Iacocca will join Unique's board of directors and Ray Geddes,
Unique's Chairman and CEO, will sit on EVG's board.  For twenty
years, Iacocca and Geddes worked together at Ford Motor Company
on several sports car projects, including the Shelby Cobra, the
Shelby Mustangs, the Ford GT LeMans car and the Ford Pantera.

Iacocca formed EV Global in March to develop and market light
electric transportation systems (LETS) such as bicycles and
scooters for markets in North America, Europe and Asia.  EVG has
contracted with Unique for an electric drive system for bicycles
and has signed a memorandum of understanding with Unique and
Unique's Taiwan joint venture partners to market electric
scooters throughout the Western Hemisphere.

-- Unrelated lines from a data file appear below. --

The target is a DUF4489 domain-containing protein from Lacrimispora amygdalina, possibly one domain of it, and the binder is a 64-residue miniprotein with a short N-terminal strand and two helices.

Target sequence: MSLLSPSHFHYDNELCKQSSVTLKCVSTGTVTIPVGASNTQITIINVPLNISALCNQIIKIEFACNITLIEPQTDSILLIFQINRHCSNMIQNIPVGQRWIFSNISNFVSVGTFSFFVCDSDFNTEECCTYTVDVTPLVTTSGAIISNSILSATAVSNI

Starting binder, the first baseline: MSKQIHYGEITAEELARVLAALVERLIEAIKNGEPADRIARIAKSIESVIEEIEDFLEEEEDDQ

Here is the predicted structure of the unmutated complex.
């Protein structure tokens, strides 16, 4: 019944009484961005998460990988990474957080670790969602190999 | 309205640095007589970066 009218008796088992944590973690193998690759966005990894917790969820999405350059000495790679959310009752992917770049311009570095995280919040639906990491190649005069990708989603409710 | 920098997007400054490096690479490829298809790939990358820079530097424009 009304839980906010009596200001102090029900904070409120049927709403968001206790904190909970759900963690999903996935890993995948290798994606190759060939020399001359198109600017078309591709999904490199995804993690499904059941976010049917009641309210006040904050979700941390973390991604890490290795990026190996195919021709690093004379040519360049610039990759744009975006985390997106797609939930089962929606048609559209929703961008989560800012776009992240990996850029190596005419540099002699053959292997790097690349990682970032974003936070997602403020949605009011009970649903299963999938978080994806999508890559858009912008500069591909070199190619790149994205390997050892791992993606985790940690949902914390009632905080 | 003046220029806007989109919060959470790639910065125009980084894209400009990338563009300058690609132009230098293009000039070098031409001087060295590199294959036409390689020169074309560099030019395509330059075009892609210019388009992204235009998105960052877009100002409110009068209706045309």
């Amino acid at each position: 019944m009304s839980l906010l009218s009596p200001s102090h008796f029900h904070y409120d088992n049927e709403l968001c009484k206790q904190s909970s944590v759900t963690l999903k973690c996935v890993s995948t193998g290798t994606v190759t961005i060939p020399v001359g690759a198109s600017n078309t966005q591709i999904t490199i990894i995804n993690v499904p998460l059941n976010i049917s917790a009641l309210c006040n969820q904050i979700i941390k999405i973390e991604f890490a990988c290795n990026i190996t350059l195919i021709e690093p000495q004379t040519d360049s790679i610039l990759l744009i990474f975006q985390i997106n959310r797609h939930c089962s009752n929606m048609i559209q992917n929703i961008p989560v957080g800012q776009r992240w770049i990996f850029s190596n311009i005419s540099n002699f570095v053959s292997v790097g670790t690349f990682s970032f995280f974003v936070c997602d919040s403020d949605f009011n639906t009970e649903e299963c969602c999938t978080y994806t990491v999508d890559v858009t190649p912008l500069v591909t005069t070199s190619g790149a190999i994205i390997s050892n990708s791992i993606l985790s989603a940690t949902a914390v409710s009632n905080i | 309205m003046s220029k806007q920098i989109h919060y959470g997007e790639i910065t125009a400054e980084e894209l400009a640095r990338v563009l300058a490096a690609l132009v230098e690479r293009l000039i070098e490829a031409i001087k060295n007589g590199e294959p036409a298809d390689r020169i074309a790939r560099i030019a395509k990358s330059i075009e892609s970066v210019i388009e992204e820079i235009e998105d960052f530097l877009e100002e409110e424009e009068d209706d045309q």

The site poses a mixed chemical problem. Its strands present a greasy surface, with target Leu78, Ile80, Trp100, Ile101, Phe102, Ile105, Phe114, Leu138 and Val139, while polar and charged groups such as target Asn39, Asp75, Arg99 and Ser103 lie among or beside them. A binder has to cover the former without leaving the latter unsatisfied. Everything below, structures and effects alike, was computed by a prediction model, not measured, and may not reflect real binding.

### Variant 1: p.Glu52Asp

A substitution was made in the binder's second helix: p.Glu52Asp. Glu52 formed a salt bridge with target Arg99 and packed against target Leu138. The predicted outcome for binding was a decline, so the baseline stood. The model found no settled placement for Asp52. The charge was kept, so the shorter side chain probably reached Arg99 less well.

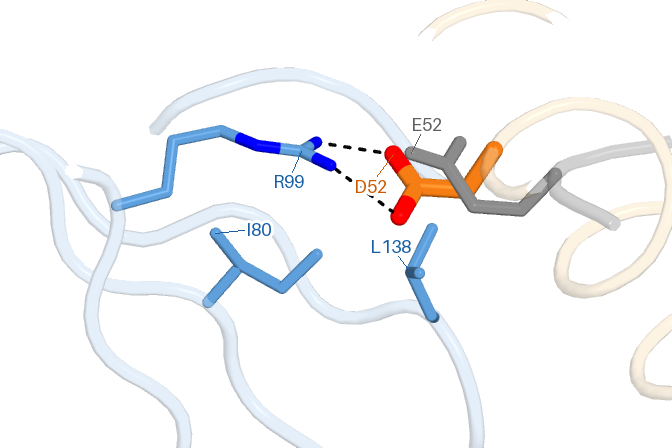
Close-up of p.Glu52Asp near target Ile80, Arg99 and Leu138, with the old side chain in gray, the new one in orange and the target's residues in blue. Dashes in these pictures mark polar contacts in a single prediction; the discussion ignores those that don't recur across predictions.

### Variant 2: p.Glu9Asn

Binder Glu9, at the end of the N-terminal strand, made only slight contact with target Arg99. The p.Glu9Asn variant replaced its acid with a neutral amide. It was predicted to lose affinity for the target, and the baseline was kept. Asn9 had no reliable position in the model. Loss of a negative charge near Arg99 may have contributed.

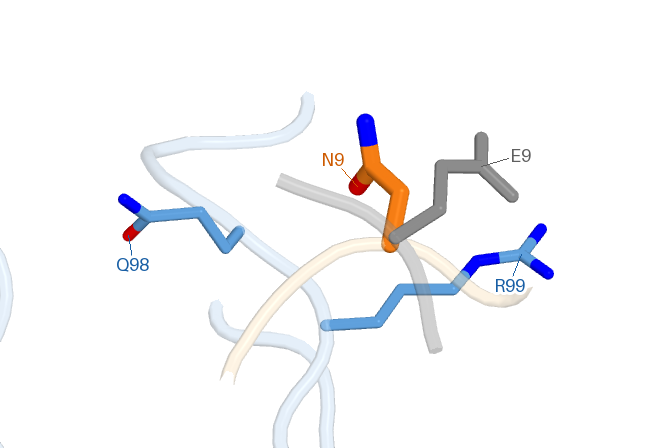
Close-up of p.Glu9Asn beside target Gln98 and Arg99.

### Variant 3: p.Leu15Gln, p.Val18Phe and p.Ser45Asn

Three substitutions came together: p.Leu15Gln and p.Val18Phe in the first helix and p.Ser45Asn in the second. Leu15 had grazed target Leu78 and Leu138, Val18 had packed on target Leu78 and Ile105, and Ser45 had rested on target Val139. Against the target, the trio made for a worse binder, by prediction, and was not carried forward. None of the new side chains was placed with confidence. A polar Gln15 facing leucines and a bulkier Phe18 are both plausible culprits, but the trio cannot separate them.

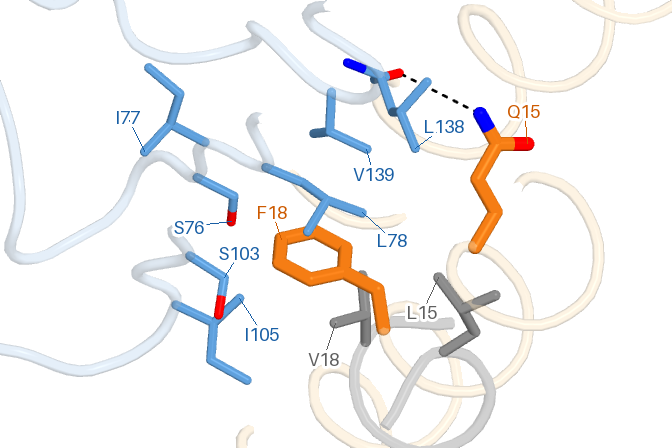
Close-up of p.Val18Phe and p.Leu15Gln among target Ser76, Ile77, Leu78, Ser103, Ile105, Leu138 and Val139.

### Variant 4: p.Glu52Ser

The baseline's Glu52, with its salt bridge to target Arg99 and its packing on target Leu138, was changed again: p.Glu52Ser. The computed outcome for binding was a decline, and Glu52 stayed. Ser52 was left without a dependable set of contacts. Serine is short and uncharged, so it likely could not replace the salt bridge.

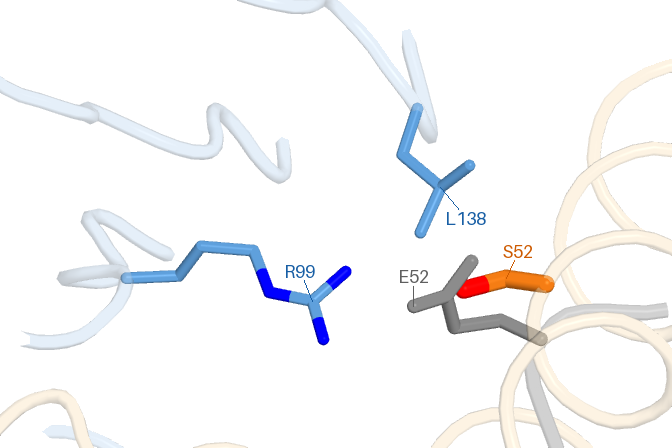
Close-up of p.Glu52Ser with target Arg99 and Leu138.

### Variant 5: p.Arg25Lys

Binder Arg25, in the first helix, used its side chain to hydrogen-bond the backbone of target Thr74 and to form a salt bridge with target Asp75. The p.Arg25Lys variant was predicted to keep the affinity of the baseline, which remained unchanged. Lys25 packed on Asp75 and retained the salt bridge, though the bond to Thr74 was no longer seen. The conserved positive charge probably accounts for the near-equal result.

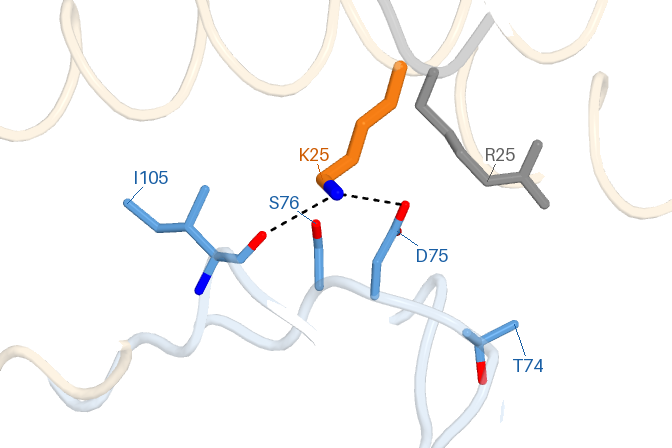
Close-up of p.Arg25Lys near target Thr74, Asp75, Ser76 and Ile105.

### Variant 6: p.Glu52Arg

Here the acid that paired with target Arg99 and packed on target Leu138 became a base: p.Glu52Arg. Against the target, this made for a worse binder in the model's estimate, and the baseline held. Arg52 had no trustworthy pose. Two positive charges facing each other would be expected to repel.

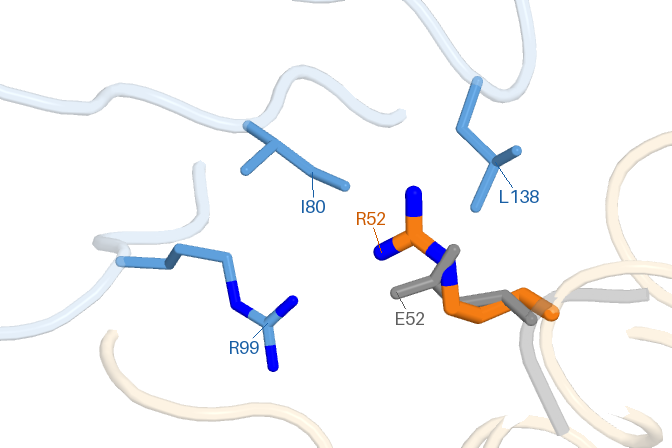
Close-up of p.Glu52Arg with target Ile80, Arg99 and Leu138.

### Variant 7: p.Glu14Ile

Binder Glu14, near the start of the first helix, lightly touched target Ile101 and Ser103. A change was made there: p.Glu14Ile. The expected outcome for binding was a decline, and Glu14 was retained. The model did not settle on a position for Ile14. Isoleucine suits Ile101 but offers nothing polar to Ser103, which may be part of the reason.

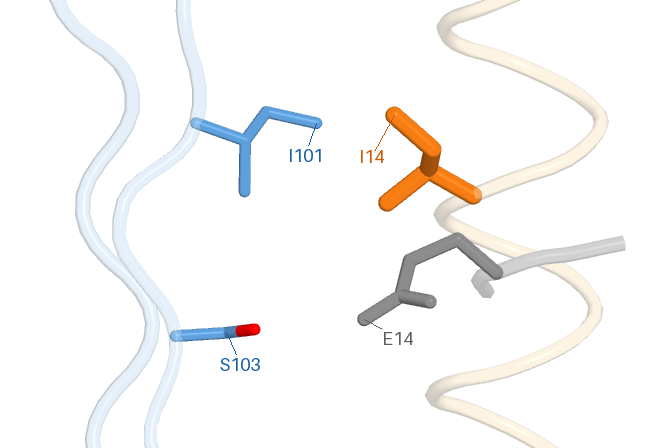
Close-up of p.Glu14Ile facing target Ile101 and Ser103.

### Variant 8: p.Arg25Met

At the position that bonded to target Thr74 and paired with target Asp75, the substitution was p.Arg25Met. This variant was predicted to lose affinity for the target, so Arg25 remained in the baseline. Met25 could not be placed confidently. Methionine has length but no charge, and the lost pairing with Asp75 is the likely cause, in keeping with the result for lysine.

Unique Mobility, based in Golden, Colorado, is a world leader in
compact, high-performance electric motors and controllers for
electric and hybrid electric vehicle propulsion systems 
("Hybrid" electric vehicles run on a combination of electricity
and conventional fuel such as gasoline or diesel).  Its customers
include many of the world's major automotive OEMs as well as the
U.S. Departments of Defense, Energy and Transportation.

Of the new partnership, Iacocca said: "We're excited about
teaming up with Unique Mobility.  They've got some of the best
technology in the world and are a key element in our global
strategy.  As a product development and manufacturing partner,
Unique will become an important supplier of electric drive
systems for our new products."

Added Unique's Geddes, "Lee Iacocca's expertise in marketing and
management will jump-start our growth as a power system supplier
and will provide a welcome boost for the entire electric vehicle
industry.  Like Lee, I believe the worldwide potential for light
electric transportation is enormous."

This release contains forward-looking statements that involve
risks and uncertainties.  The Company's actual results could
differ materially from those discussed in this release.  Factors
that could cause or contribute to such differences include, but
are not limited to, those discussed in the Company's Registration
Statement on Form S-3 (file no. 23843).  These forward-looking
statements represent the Company's judgment as of the date of
this release.  The Company disclaims, however, any intent or
obligation to update these forward-looking statements.